╭─ AVAILABLE DATA

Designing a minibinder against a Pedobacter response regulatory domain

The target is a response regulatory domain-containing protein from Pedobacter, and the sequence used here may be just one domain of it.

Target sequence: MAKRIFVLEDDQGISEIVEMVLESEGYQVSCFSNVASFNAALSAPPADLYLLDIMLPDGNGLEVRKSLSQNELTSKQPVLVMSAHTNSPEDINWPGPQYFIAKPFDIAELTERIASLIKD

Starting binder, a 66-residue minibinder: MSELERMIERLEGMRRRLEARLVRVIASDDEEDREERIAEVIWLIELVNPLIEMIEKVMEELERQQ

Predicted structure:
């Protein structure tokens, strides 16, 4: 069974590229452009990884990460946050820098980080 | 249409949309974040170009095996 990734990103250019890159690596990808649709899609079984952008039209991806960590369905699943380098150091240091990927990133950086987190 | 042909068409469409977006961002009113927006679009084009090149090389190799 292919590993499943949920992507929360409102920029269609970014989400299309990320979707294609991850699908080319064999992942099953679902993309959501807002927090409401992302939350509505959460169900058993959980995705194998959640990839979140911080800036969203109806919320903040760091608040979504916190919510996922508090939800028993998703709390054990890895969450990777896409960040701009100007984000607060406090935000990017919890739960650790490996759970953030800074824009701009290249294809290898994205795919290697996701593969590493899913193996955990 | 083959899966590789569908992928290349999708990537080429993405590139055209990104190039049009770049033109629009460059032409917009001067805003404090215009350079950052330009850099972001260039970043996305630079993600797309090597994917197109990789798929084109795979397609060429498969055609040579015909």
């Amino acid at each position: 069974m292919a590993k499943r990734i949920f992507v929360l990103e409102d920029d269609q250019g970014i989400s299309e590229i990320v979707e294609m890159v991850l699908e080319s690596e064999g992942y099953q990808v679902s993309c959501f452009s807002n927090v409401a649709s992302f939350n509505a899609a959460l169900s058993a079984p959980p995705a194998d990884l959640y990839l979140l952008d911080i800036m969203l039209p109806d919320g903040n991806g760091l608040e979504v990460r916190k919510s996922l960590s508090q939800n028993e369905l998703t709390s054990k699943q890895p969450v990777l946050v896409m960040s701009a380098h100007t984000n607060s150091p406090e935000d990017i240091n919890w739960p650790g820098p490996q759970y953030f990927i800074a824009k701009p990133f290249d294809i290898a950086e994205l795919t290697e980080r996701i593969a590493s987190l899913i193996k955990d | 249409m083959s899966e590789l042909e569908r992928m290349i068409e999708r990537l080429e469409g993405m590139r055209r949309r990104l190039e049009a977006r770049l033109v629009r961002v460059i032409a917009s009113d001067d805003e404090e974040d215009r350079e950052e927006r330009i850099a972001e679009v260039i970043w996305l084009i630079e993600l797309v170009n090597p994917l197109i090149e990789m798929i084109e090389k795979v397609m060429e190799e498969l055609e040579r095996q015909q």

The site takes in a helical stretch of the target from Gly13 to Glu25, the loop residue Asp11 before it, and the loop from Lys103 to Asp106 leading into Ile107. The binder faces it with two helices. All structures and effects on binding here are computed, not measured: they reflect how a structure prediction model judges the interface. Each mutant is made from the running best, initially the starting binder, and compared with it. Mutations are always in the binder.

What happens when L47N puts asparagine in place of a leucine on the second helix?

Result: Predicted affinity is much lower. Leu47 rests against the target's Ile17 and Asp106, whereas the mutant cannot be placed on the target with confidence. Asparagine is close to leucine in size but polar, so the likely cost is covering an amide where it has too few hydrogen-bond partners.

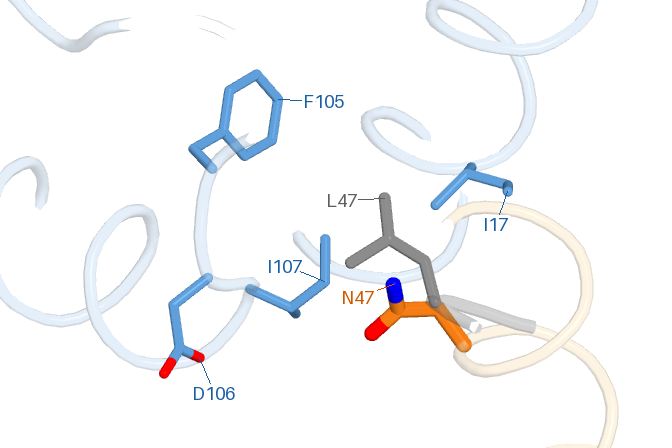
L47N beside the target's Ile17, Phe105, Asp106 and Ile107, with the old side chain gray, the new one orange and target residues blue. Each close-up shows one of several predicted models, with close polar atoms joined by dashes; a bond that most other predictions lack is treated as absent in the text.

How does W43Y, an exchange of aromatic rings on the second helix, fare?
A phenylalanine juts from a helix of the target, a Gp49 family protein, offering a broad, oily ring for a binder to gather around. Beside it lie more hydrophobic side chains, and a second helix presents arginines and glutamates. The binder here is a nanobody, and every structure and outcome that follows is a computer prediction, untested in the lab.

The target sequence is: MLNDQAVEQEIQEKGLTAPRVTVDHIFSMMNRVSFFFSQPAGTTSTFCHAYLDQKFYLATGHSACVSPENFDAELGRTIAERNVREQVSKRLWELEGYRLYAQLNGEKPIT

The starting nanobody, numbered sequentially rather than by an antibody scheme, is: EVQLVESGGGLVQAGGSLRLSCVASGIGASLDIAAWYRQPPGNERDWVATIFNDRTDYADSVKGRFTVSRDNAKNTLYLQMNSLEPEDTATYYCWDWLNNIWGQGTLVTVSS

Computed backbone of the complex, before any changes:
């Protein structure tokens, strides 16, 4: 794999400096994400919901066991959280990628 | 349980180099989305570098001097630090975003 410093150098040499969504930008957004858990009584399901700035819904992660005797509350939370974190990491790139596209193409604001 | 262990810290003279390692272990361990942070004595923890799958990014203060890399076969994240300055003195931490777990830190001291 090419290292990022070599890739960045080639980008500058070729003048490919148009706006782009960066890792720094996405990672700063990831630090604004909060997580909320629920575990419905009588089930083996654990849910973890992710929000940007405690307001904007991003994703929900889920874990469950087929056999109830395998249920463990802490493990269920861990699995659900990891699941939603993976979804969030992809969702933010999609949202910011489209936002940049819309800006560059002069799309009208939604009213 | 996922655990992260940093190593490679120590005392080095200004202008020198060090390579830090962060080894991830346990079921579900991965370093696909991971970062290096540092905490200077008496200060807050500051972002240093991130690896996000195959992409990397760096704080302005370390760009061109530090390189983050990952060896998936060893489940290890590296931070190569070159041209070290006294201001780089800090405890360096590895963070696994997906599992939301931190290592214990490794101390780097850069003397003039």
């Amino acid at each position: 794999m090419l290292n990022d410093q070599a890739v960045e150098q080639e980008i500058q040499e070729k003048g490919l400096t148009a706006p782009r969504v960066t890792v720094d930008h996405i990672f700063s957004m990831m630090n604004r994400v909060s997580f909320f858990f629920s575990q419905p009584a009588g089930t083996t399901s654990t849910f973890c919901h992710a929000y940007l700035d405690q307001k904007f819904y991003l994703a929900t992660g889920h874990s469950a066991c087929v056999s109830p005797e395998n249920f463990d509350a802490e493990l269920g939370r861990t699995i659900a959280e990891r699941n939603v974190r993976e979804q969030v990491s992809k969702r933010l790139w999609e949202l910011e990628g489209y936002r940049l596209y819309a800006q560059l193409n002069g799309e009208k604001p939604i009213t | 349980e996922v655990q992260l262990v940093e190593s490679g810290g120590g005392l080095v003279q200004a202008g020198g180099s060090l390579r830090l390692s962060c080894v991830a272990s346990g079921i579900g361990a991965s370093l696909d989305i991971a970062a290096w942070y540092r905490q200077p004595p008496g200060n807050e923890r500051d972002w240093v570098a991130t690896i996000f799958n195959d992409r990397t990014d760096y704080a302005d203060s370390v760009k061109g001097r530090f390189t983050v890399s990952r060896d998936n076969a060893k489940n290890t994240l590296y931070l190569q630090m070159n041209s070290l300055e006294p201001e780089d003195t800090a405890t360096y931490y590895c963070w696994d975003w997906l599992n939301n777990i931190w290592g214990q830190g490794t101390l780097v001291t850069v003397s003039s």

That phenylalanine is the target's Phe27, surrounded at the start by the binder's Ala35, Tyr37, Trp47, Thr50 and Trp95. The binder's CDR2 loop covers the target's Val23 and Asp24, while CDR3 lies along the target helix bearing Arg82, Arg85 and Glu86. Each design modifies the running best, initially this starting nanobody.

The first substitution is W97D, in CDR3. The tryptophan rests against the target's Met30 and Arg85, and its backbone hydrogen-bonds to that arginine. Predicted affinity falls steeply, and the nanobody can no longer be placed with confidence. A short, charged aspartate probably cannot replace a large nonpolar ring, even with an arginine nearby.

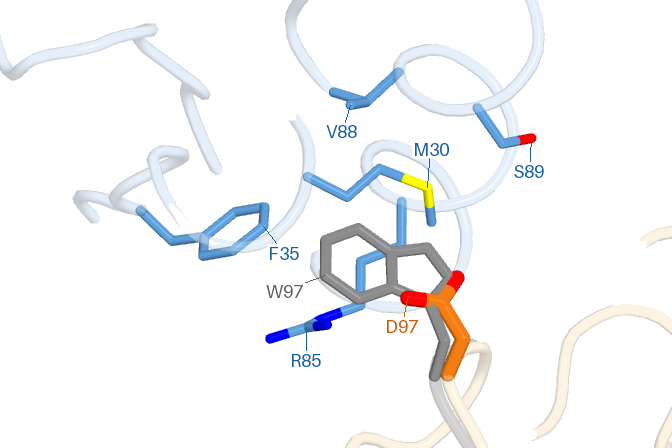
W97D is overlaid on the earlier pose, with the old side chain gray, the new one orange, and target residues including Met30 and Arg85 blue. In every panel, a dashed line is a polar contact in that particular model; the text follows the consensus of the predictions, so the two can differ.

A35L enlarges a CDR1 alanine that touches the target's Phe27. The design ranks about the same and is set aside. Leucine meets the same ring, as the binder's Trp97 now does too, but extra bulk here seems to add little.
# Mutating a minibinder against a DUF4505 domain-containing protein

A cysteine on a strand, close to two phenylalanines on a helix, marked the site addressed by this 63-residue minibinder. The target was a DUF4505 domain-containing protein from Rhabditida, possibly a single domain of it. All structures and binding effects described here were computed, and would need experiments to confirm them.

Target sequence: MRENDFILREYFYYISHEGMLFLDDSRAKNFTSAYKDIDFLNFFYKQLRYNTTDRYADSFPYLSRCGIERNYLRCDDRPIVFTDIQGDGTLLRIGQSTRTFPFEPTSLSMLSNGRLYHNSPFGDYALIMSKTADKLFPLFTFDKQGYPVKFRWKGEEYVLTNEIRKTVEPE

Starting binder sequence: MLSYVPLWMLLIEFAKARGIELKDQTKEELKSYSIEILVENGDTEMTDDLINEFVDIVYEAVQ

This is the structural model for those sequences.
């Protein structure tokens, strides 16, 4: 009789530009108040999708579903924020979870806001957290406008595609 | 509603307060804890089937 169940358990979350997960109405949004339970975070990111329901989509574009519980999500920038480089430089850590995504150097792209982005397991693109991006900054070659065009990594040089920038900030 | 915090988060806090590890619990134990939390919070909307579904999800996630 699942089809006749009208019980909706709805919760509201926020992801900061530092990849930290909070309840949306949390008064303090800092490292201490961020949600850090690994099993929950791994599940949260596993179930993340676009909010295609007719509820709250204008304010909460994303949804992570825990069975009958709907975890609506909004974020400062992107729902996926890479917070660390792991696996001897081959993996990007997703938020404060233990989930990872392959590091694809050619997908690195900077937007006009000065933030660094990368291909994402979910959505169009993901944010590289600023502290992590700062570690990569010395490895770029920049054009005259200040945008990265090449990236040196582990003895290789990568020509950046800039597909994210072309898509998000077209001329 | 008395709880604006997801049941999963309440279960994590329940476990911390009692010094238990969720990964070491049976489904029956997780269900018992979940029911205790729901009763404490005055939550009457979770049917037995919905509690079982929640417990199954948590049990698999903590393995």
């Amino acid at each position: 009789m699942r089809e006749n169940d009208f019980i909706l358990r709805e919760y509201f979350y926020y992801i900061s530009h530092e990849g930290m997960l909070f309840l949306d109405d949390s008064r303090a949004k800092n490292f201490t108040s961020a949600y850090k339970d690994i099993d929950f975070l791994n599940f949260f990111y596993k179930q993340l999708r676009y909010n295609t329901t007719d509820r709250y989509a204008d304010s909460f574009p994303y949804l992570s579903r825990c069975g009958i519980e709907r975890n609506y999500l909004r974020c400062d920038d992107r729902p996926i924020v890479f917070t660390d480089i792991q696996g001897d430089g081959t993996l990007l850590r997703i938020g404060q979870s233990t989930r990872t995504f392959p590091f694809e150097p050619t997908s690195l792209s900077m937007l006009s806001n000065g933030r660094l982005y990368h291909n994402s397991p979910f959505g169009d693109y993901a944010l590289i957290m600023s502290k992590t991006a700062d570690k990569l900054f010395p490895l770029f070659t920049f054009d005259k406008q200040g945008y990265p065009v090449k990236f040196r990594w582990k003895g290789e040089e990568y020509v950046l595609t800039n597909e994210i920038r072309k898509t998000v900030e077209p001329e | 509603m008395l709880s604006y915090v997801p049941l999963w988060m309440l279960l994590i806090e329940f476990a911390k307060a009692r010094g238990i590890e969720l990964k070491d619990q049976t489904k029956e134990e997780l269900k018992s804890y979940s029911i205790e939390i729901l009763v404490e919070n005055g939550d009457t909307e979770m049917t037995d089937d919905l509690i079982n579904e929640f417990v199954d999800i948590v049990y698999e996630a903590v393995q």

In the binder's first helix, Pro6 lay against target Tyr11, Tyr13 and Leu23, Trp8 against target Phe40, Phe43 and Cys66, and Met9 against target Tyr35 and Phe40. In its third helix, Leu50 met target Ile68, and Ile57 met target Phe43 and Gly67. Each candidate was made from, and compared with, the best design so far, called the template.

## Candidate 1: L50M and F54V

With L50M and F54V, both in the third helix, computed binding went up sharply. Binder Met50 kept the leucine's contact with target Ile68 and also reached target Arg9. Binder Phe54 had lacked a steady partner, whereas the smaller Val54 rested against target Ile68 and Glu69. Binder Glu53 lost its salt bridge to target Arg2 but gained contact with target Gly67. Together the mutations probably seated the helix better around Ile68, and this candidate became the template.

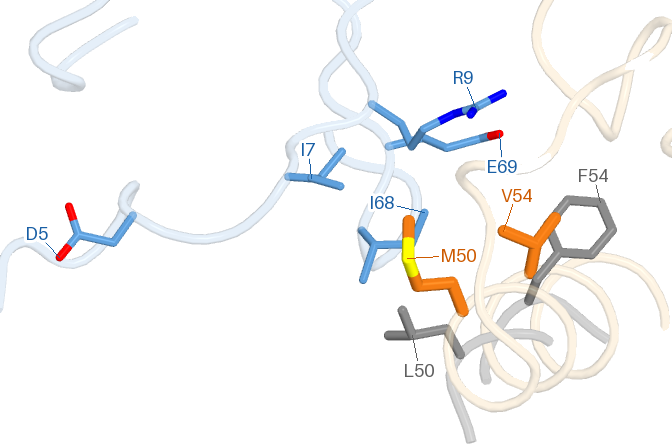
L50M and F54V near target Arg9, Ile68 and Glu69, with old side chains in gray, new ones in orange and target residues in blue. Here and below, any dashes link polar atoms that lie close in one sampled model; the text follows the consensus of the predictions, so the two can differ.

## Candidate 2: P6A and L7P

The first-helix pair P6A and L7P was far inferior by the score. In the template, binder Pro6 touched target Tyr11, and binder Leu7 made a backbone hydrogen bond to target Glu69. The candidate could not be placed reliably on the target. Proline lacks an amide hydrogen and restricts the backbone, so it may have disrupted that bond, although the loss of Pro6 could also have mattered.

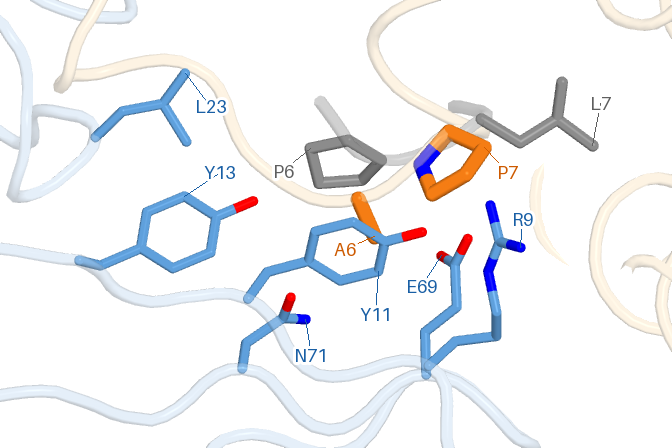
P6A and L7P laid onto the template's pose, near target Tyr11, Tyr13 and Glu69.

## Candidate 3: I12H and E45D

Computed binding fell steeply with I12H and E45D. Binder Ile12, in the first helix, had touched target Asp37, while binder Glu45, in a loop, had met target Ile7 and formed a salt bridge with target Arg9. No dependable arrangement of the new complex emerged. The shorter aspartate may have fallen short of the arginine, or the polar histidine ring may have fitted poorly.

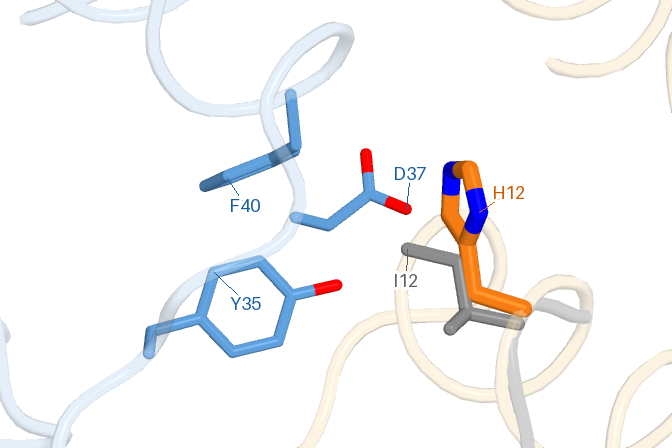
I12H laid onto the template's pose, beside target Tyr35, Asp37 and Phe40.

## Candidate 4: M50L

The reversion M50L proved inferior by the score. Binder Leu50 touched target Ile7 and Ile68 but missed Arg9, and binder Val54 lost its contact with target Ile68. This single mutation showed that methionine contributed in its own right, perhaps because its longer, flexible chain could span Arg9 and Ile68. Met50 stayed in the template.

╰─

■ **WORK INSTRUCTIONS**: An exact transcription of the lines from the start of the listing through the line bearing "16, 4: 069974590229452009990884990460946050820098980080" is the whole answer.

■ **RESULT OF THE EXERCISE**:
Designing a minibinder against a Pedobacter response regulatory domain

The target is a response regulatory domain-containing protein from Pedobacter, and the sequence used here may be just one domain of it.

Target sequence: MAKRIFVLEDDQGISEIVEMVLESEGYQVSCFSNVASFNAALSAPPADLYLLDIMLPDGNGLEVRKSLSQNELTSKQPVLVMSAHTNSPEDINWPGPQYFIAKPFDIAELTERIASLIKD

Starting binder, a 66-residue minibinder: MSELERMIERLEGMRRRLEARLVRVIASDDEEDREERIAEVIWLIELVNPLIEMIEKVMEELERQQ

Predicted structure:
């Protein structure tokens, strides 16, 4: 069974590229452009990884990460946050820098980080 | 249409949309974040170009095996 990734990103250019890159690596990808649709899609079984952008039209991806960590369905699943380098150091240091990927990133950086987190 | 042909068409469409977006961002009113927006679009084009090149090389190799 292919590993499943949920992507929360409102920029269609970014989400299309990320979707294609991850699908080319064999992942099953679902993309959501807002927090409401992302939350509505959460169900058993959980995705194998959640990839979140911080800036969203109806919320903040760091608040979504916190919510996922508090939800028993998703709390054990890895969450990777896409960040701009100007984000607060406090935000990017919890739960650790490996759970953030800074824009701009290249294809290898994205795919290697996701593969590493899913193996955990 | 083959899966590789569908992928290349999708990537080429993405590139055209990104190039049009770049033109629009460059032409917009001067805003404090215009350079950052330009850099972001260039970043996305630079993600797309090597994917197109990789798929084109795979397609060429498969055609040579015909």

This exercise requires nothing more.